I thought it was a tick that sucked my catipillar dry :0 ;)!!!-Will,9 (P.S.I found it not my mum)
I was about to squish it with my foot when my bro pointed it out (as a caterpillar)while trying to climb a tree. I thought the process was unbelievabely quick. -Nannon,12
Lovely story. We too, have just witnessed the life-cycle from a stunning caterpillar to cocoon – to the,at first, rather alarming hatching of a female Vapourer Moth. On placing the jam-jar outside within 5 minutes she had 2 suitors, and now just 3 hours later she has laid many eggs. Totally fascinating and all rather poignant.
Sophie – apparently they eat most deciduous trees and shrubs, so very unfussy.
We’ve got these amazing creatures on our cherry tree and currant bush. Do you know if they like to eat anthing else? They seem quite eclectic in their eating habits for a caterpillar.
These are sensible dung beetles – after all, rabbit droppings are already round, makes rolling them much easier…
See – you don’t have to go to Egypt to see a dung beetle…
Cheers! Yes, it’s a native dung beetle, which feeds mainly on rabbit droppings – that one came to light when I was moth trapping at Harcourt Arboretum in Oxfordshire
The Brown Hairstreak photo shows it really well. LOVE your Flickr stream, especially the minotaur beetle. Is that a UK native? Never seen one before.
Yep, all lep eggs have a central hole for fertilisation, called the micropyle – it can be seen quite clearly on this Brown Hairstreak egg: http://www.flickr.com/photos/rcomont/4688096727/in/set-72157623927583165/ – the eggs are stored unfertilised inside the female, who stores the sperm package from the male seperately – as she lays each egg, the two are united, which is why eggs from roadkill leps, etc, are always infertile.
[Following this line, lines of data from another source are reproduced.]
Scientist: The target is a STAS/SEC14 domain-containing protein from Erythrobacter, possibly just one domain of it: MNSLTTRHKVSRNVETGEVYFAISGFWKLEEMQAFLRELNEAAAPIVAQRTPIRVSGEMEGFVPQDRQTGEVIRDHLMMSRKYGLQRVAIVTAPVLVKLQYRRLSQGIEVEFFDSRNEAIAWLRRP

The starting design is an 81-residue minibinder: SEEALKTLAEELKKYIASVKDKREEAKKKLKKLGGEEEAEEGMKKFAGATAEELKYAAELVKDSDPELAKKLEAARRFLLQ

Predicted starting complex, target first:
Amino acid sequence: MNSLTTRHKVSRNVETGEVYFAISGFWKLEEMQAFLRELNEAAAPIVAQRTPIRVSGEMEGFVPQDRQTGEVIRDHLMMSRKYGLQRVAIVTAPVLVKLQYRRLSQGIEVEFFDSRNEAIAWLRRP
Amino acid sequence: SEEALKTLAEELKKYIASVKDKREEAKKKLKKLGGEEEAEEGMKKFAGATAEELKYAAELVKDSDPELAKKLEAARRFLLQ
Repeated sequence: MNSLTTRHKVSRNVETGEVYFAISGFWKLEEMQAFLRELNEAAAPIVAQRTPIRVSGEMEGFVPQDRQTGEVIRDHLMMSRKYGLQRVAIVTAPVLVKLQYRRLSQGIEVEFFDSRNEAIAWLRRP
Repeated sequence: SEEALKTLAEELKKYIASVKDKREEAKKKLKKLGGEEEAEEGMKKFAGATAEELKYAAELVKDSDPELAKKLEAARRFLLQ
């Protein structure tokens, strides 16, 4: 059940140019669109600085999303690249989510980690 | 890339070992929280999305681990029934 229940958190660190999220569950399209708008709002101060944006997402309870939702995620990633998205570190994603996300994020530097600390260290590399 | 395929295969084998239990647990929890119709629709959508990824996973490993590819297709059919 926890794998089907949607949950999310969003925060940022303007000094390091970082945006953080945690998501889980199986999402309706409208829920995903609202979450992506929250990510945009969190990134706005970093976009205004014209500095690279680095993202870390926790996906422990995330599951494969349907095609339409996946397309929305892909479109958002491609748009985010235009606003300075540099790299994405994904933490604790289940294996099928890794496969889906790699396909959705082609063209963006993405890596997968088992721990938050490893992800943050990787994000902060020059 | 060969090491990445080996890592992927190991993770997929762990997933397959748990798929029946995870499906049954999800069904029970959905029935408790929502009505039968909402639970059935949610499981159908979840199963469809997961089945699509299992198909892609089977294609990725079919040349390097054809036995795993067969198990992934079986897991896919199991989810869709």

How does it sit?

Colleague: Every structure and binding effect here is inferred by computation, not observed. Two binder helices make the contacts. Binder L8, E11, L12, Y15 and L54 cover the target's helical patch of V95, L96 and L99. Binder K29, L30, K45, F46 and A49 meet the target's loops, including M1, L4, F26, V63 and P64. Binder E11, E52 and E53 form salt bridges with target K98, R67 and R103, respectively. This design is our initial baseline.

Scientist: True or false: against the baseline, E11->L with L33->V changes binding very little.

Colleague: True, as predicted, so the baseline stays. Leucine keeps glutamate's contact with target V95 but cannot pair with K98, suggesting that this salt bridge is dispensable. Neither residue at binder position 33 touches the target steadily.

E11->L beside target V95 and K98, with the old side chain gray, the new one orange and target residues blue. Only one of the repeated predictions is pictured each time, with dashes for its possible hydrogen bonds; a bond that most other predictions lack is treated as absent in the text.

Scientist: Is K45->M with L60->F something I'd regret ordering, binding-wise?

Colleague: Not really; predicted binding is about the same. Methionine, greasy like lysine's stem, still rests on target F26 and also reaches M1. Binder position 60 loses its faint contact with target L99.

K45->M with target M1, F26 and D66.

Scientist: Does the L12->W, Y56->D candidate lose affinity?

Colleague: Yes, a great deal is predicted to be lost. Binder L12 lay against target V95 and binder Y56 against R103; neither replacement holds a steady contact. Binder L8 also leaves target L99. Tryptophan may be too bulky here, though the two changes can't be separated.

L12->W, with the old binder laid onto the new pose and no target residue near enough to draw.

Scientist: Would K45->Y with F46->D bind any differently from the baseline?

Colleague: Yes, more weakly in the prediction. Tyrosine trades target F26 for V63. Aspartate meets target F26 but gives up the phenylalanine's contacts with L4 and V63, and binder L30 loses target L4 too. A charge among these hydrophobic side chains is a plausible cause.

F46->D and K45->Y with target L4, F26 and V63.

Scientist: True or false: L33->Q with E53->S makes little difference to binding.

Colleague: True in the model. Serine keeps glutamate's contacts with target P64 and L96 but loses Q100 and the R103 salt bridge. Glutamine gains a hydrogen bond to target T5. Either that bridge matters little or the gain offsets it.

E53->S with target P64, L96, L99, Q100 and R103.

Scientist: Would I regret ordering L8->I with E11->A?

Yours should be fine – they’ve not had to contend with the great outdoors!
ghostmoth – the most we can say is she gets the chance to be a saucy little minx with her ‘come hither’ pheromones, and she doesn’t die wondering! But apart from that, being a female Vapourer sucks.
That is sad. The female Vapourer is just a drab egg laying machine – she doesn’t even get to fly or sip nectar! Thanks for the opportunity to see their life cycle in action.
Hi Richard – how interesting! I’m hoping my little captive bred Vapourers will have avoided the parasitic wasps and will overwinter, but who knows? You’ve also answered a query I had – I wondered how the eggs were fertilised so rapidly – through a micropyle. I hoped to give my little female some sugary water as a reward for her efforts, but she doesn’t have mouthparts! She’s sitting quietly by her eggs waiting for the end of her life just now. How sad is that? Very ‘Charlotte’s Web’.
I found a batch of Vapourer eggs a few weeks ago – this week they hatched, but not into larvae – each and every eggs had been parasitised by a tiny wasp, which is so small that it actually lays its egg through the micropyle, the hole in the eggshell used for fertilisation – fantastic little things!